His style of playing quickly turned out to be a recipe for success - and not just any, because international! The first great film was "The Gendarme in Saint Tropez", which drew crowds of people to the cinemas. At the same time, another production with the actor's participation was released. The cult "Fantomas" was shot.

The cinemas were bursting at the seams, and the actor, who was on everyone's lips, was no longer offered supporting roles. Two years later, in 1966, Louis de Funès starred in "The Great Vagabond". He was nominated for an Oscar for this role, and the film itself was watched by almost 18 million viewers. Previously, no actor or director in France could boast of such achievements. This record was broken only in 1998 when "Titanic" was released.

The world became interested in French comedy by de Funès. His original style was commented on. He played a nervous, choleric gendarme who ineptly tries to fight crime. It became his showpiece and went down in history. He himself mentioned that he took the idea for such a creation from ... his mother, who was an extremely nervous person.

Until death do us part

Louis de Funès was a titan of work. He did not want to stop - despite many hours on the set - because of weakness or due to his increasingly advanced age. The organism, however, was heading in a different direction and in the mid-1970s the actor had a heart attack. He then changed his diet and quit smoking. He wasn't going to quit acting, though.

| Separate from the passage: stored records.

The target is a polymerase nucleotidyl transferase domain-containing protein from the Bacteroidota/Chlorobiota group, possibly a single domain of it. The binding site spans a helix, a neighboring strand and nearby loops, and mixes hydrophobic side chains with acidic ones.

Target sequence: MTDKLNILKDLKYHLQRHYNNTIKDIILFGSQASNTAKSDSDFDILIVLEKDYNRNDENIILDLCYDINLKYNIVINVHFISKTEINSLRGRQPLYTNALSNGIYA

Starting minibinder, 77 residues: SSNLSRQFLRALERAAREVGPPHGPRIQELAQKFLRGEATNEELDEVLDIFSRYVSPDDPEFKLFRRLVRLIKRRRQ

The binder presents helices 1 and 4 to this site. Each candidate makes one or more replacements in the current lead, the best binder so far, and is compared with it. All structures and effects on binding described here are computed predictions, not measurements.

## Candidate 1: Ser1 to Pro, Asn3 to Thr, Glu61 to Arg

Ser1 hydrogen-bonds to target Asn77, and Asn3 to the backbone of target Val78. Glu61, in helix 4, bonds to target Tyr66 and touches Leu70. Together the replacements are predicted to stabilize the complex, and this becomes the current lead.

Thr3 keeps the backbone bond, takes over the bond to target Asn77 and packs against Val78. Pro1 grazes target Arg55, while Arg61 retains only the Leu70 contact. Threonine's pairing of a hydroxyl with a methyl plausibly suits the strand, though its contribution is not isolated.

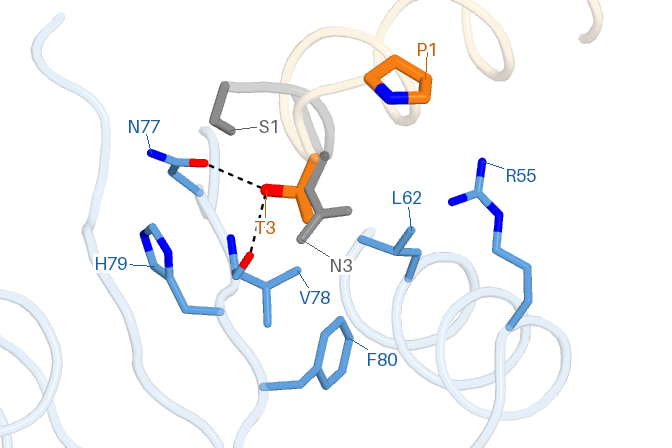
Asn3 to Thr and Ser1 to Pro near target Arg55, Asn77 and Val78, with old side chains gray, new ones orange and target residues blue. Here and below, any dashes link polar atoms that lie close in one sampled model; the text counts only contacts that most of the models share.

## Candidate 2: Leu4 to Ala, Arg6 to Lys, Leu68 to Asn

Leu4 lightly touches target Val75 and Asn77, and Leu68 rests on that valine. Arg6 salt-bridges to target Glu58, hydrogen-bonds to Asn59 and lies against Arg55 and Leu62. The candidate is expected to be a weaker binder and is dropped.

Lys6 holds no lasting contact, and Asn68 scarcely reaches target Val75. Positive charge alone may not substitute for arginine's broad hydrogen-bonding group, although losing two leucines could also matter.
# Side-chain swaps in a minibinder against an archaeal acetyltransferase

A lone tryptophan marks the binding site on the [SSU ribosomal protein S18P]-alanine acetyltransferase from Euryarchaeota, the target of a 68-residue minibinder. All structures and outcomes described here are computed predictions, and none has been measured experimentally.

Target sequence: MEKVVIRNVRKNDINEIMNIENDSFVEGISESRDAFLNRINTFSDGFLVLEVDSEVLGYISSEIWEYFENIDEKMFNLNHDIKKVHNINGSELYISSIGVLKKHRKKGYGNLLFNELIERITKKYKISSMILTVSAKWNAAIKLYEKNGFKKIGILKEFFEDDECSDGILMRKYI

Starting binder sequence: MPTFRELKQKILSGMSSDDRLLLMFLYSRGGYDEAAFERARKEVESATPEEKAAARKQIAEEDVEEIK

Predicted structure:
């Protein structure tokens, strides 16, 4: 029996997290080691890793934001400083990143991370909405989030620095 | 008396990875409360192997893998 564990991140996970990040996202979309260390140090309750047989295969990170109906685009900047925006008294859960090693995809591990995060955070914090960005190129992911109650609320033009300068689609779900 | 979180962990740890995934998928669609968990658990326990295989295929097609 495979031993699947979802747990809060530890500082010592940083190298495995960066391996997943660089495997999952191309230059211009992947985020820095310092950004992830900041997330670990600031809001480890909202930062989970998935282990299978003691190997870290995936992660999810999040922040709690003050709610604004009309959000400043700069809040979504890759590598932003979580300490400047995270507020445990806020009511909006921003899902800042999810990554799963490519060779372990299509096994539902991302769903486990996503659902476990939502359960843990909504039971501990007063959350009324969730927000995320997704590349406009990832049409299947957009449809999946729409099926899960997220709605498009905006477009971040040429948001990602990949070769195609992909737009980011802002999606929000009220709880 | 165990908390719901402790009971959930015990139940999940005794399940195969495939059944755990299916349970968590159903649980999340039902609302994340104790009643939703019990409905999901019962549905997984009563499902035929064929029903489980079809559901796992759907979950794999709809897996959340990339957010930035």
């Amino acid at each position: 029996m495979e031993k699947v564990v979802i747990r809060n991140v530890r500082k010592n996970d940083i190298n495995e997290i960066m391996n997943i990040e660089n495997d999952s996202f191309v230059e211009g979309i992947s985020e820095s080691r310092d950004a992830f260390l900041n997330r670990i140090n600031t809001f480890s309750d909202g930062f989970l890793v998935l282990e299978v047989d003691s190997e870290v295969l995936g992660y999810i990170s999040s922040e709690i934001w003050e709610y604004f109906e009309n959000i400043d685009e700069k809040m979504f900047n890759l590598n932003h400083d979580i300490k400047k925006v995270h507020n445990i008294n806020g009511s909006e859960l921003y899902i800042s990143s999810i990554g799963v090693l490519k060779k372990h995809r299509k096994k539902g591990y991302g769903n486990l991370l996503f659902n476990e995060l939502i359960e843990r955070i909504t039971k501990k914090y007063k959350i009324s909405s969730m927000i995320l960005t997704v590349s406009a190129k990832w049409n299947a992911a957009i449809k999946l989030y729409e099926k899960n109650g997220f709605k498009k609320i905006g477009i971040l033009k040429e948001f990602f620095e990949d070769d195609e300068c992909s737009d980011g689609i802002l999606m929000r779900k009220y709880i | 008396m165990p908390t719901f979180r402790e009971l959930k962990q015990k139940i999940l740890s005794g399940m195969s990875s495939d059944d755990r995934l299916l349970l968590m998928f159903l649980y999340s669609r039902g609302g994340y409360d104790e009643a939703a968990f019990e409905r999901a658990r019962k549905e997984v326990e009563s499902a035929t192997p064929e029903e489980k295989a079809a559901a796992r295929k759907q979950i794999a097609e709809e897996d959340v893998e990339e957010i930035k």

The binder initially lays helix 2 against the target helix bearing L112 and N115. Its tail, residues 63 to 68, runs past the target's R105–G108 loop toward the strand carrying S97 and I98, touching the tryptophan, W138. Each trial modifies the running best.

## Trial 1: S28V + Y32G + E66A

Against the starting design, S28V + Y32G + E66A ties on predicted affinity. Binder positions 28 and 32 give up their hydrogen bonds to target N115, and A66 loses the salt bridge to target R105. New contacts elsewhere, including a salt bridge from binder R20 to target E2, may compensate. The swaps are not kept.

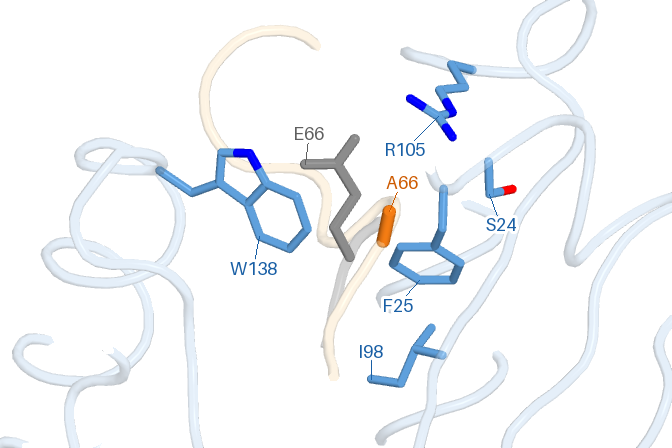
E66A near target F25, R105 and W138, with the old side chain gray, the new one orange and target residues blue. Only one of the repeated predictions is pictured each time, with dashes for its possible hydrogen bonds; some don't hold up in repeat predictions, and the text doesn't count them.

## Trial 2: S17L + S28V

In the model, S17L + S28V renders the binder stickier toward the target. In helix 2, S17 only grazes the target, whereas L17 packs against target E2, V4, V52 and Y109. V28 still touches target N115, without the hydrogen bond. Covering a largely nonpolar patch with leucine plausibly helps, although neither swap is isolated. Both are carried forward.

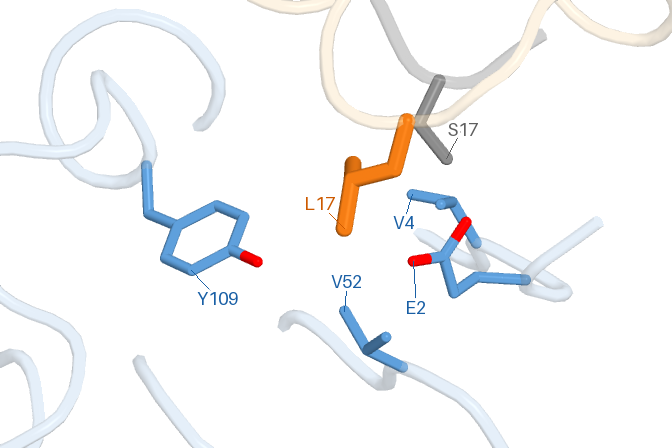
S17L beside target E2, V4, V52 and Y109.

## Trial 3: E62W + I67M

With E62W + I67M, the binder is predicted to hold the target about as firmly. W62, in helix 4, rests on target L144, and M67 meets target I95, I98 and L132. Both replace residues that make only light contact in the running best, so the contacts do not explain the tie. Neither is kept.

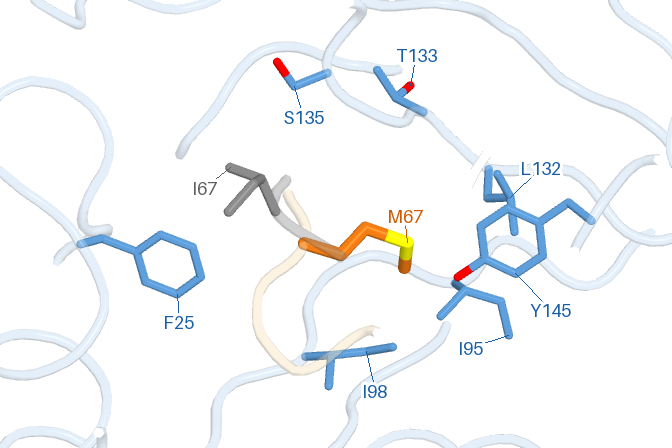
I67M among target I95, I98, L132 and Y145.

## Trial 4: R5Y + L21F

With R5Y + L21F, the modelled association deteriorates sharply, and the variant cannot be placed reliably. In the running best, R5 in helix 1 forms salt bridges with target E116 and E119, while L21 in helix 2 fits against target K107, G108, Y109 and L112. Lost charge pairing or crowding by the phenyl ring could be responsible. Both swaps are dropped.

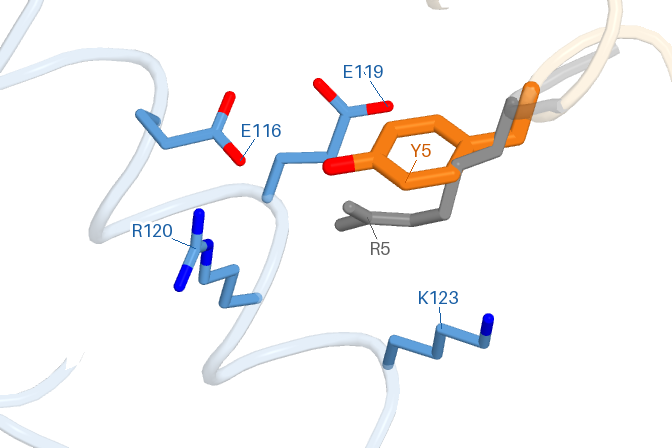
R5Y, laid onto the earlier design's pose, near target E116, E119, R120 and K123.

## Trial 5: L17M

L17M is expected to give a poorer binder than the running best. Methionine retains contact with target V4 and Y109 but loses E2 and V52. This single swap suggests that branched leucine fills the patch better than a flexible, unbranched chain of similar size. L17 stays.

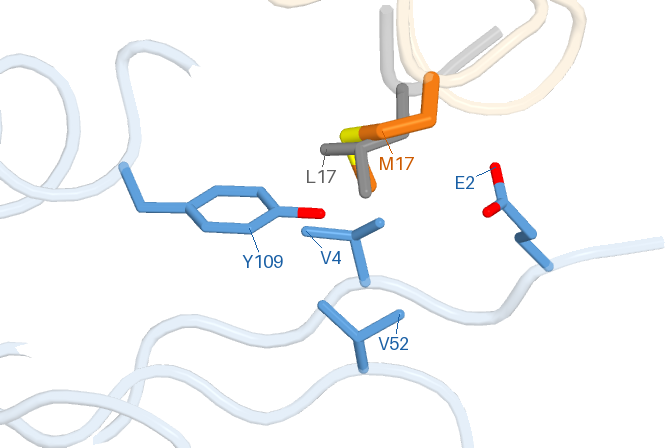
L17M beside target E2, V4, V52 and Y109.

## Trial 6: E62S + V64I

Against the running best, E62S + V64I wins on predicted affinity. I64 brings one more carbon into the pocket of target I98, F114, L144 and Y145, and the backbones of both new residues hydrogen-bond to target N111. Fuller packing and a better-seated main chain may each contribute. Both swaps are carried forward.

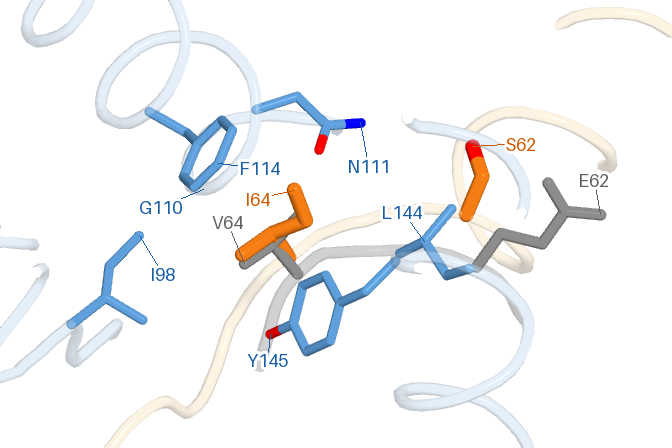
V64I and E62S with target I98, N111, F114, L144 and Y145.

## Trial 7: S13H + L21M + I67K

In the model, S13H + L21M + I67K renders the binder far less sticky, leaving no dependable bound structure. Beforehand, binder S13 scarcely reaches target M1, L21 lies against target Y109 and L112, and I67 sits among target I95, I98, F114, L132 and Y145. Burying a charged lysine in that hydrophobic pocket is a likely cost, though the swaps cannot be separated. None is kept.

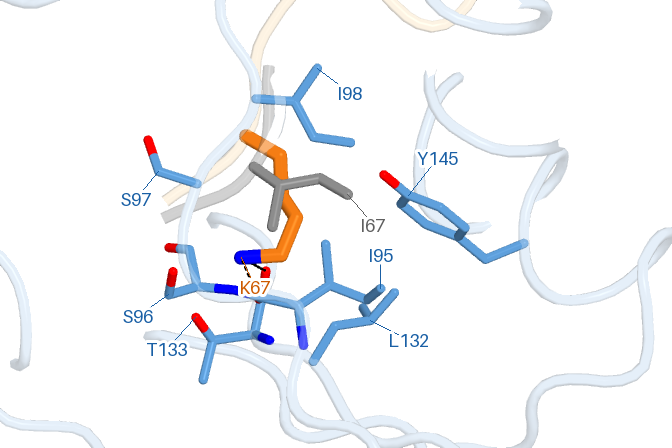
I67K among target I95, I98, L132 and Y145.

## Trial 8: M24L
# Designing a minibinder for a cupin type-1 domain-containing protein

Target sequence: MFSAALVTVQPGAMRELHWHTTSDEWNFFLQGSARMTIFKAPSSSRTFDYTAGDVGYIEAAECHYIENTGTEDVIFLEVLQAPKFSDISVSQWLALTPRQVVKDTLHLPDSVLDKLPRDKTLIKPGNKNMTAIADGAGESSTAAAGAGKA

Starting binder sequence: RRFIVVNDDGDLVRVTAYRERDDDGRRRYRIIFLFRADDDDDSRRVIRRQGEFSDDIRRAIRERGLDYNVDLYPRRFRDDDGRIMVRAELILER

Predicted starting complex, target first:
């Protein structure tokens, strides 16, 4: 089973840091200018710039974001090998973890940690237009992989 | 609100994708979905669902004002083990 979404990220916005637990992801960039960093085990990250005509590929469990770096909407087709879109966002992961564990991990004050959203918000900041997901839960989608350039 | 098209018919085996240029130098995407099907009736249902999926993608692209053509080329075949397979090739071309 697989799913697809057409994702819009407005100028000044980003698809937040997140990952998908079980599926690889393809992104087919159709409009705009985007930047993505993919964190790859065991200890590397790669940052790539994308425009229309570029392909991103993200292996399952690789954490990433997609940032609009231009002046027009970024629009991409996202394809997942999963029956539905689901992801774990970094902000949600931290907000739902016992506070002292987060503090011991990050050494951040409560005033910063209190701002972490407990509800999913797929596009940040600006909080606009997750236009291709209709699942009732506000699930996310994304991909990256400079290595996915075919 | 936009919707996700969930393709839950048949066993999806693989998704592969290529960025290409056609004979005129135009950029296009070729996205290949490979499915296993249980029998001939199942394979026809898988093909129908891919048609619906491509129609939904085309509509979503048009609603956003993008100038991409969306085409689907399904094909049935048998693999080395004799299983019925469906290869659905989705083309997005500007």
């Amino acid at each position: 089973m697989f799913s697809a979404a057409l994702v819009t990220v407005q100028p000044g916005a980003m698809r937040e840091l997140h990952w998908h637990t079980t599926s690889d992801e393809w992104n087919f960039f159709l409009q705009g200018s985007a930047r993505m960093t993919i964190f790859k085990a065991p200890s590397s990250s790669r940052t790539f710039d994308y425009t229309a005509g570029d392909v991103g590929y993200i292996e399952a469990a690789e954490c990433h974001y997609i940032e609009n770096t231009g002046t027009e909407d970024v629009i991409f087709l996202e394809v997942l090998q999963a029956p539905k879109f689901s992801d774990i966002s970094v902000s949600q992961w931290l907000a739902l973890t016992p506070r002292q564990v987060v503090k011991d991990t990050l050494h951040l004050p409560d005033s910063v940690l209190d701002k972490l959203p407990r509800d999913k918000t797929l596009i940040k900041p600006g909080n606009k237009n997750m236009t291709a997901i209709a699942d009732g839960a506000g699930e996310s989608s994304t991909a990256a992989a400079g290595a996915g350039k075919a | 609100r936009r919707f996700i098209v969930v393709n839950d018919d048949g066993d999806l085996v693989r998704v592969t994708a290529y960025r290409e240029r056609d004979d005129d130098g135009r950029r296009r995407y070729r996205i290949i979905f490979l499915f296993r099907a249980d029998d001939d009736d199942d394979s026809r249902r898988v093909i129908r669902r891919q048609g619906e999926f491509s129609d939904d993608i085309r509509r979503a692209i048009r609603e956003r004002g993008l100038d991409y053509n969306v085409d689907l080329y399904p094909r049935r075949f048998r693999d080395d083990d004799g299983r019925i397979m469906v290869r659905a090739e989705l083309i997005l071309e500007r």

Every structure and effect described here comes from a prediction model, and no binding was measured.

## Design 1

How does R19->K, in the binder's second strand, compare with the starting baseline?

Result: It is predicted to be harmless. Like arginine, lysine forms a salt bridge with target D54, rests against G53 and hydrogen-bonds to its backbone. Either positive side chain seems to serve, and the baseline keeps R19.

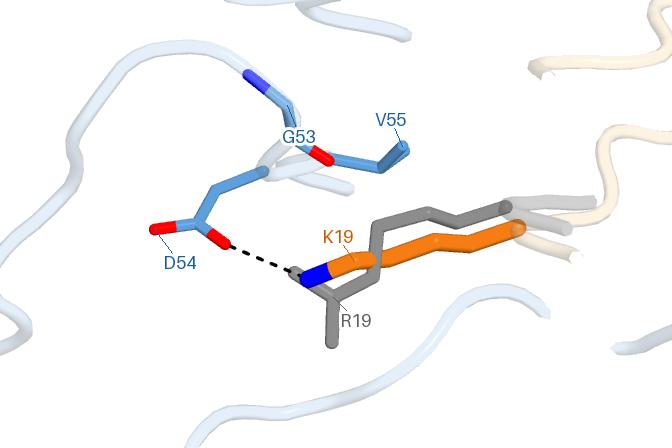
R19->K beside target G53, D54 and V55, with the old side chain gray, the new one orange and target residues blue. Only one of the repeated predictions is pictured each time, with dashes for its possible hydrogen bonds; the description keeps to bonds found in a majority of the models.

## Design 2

He continued to accept suggestions for new films that were still eagerly watched. Nevertheless, more and more producers resigned from the services of the eminent actor for fear of his health. Is it right? The answer came in 1980, when the actor suffered a second heart attack. It would seem that this is the end, it's time to retire. However, none of these things. Louis de Funès wanted to pursue his career.

De Funès with her son Olivier

Not everyone approached it with approval, especially since the comedian was not particularly liked by the community - perhaps because of his character. He did not attend parties or banquets. He did not try to make new friends. After work, he grew roses in the garden or went fishing. Flowers were his second, great passion. The actor even bred his own orange petal rose variety called "de Funès".

In 1982, another part of the adventures of the gendarme Cruchot was released in cinemas. And although some critics already indicated that this topic was overloaded, and the actor himself was accused of playing "one hoof" , the movie enjoyed a lot of attendance. Sam de Funès, who did not particularly cope with criticism, had to reconcile passion with a frugal lifestyle. At the end of the year, he and his family went on a well-deserved vacation. However, they were not successful, because the comedian caught a cold and decided to return home. He wanted to heal himself quickly because he was already planning his next productions, but unexpectedly suffered a third heart attack and died.

Films with de Funès are still popular today and are occasionally shown on television as cinema classics. You can still meet many lovers of the actor who are fans of his style, and skeptics of his technique who maintain that he was an actor in one role. On the other hand, they agree that he is considered a model for young actors on their way to success.